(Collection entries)
# # #

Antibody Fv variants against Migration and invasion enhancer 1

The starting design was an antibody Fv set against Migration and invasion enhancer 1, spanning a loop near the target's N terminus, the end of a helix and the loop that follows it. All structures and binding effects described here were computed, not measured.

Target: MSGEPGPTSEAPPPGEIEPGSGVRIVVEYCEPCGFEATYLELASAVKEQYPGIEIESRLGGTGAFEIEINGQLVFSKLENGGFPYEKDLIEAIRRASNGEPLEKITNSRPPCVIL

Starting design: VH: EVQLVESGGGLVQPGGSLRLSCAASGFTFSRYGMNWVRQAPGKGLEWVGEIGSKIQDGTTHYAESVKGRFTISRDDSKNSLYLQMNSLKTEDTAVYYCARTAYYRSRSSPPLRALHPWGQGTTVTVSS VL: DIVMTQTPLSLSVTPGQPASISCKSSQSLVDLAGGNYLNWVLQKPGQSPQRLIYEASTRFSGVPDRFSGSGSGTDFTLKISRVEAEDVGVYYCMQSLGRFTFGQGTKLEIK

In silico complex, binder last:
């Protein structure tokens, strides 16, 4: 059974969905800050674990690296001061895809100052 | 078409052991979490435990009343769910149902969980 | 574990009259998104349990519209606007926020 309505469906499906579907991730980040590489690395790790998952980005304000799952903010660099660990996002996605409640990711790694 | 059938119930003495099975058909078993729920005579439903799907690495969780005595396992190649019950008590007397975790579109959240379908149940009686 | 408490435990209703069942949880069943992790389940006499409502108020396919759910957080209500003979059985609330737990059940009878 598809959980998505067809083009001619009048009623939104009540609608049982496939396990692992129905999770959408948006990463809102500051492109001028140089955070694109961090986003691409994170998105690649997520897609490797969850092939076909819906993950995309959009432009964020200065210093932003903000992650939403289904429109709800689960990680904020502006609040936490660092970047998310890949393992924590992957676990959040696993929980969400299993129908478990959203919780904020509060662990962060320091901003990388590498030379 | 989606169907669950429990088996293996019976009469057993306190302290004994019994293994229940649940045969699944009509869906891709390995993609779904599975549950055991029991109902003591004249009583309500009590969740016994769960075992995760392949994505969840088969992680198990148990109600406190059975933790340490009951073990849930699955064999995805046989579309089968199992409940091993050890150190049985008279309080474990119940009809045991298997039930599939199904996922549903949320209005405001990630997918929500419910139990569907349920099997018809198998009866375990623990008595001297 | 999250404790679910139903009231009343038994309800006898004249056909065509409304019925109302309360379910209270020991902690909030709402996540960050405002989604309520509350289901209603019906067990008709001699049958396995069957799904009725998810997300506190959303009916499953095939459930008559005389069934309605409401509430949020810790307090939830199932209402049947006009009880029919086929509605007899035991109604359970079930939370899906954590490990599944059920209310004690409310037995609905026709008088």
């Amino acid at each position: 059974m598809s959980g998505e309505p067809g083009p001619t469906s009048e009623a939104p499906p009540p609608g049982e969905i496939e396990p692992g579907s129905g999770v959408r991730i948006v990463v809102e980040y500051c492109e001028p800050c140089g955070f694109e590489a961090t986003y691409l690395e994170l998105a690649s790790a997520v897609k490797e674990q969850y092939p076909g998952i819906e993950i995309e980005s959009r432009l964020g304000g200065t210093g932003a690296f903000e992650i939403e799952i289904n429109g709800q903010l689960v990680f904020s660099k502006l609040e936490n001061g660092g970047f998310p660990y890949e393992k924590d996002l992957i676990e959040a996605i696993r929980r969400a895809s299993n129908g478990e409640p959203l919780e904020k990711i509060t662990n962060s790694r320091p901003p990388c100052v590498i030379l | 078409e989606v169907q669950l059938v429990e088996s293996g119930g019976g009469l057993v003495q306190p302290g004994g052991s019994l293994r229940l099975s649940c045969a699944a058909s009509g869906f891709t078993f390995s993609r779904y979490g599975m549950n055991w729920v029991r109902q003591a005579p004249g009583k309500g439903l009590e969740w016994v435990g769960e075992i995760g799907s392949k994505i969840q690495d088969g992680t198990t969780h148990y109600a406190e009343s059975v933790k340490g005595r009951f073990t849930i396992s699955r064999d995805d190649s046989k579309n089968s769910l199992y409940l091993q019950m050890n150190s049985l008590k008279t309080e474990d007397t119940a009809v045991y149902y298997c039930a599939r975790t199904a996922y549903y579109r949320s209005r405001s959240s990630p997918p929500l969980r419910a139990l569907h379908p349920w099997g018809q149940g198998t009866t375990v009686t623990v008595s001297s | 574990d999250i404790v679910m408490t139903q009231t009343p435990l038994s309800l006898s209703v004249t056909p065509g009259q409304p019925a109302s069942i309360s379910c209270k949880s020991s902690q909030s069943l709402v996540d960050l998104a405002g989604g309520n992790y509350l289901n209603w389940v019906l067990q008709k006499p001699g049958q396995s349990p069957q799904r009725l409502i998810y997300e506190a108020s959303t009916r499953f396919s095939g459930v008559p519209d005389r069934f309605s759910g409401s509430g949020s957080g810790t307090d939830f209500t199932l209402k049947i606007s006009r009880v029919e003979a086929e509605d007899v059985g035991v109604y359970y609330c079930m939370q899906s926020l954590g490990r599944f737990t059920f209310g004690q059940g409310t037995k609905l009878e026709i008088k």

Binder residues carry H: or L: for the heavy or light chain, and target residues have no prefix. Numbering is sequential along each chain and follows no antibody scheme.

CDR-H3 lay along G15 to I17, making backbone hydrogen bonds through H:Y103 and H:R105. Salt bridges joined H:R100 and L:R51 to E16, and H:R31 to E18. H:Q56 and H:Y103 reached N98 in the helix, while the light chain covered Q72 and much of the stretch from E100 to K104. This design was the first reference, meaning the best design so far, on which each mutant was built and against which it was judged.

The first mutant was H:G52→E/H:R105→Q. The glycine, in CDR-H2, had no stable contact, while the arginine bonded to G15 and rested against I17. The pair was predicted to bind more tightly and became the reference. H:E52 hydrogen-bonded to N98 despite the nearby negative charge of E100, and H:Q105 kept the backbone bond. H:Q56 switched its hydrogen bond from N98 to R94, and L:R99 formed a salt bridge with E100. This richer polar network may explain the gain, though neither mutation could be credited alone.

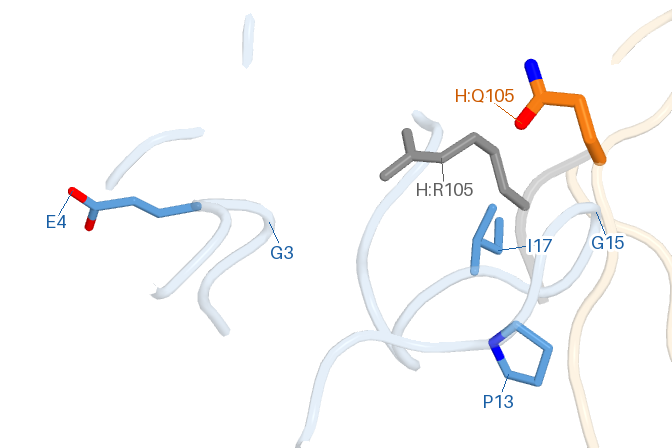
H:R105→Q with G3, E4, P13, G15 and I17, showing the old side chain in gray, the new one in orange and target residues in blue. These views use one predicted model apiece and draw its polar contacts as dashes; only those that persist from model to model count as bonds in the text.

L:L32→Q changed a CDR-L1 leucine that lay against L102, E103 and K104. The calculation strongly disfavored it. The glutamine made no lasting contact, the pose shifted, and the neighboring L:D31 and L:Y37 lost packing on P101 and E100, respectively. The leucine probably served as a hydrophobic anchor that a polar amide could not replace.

# # #

Your task is to quote the lines above, beginning with the first and ending with the one that holds "In silico complex, binder".

■ SOLUTION TO THIS EXERCISE ■
Antibody Fv variants against Migration and invasion enhancer 1

The starting design was an antibody Fv set against Migration and invasion enhancer 1, spanning a loop near the target's N terminus, the end of a helix and the loop that follows it. All structures and binding effects described here were computed, not measured.

Target: MSGEPGPTSEAPPPGEIEPGSGVRIVVEYCEPCGFEATYLELASAVKEQYPGIEIESRLGGTGAFEIEINGQLVFSKLENGGFPYEKDLIEAIRRASNGEPLEKITNSRPPCVIL

Starting design: VH: EVQLVESGGGLVQPGGSLRLSCAASGFTFSRYGMNWVRQAPGKGLEWVGEIGSKIQDGTTHYAESVKGRFTISRDDSKNSLYLQMNSLKTEDTAVYYCARTAYYRSRSSPPLRALHPWGQGTTVTVSS VL: DIVMTQTPLSLSVTPGQPASISCKSSQSLVDLAGGNYLNWVLQKPGQSPQRLIYEASTRFSGVPDRFSGSGSGTDFTLKISRVEAEDVGVYYCMQSLGRFTFGQGTKLEIK

In silico complex, binder last:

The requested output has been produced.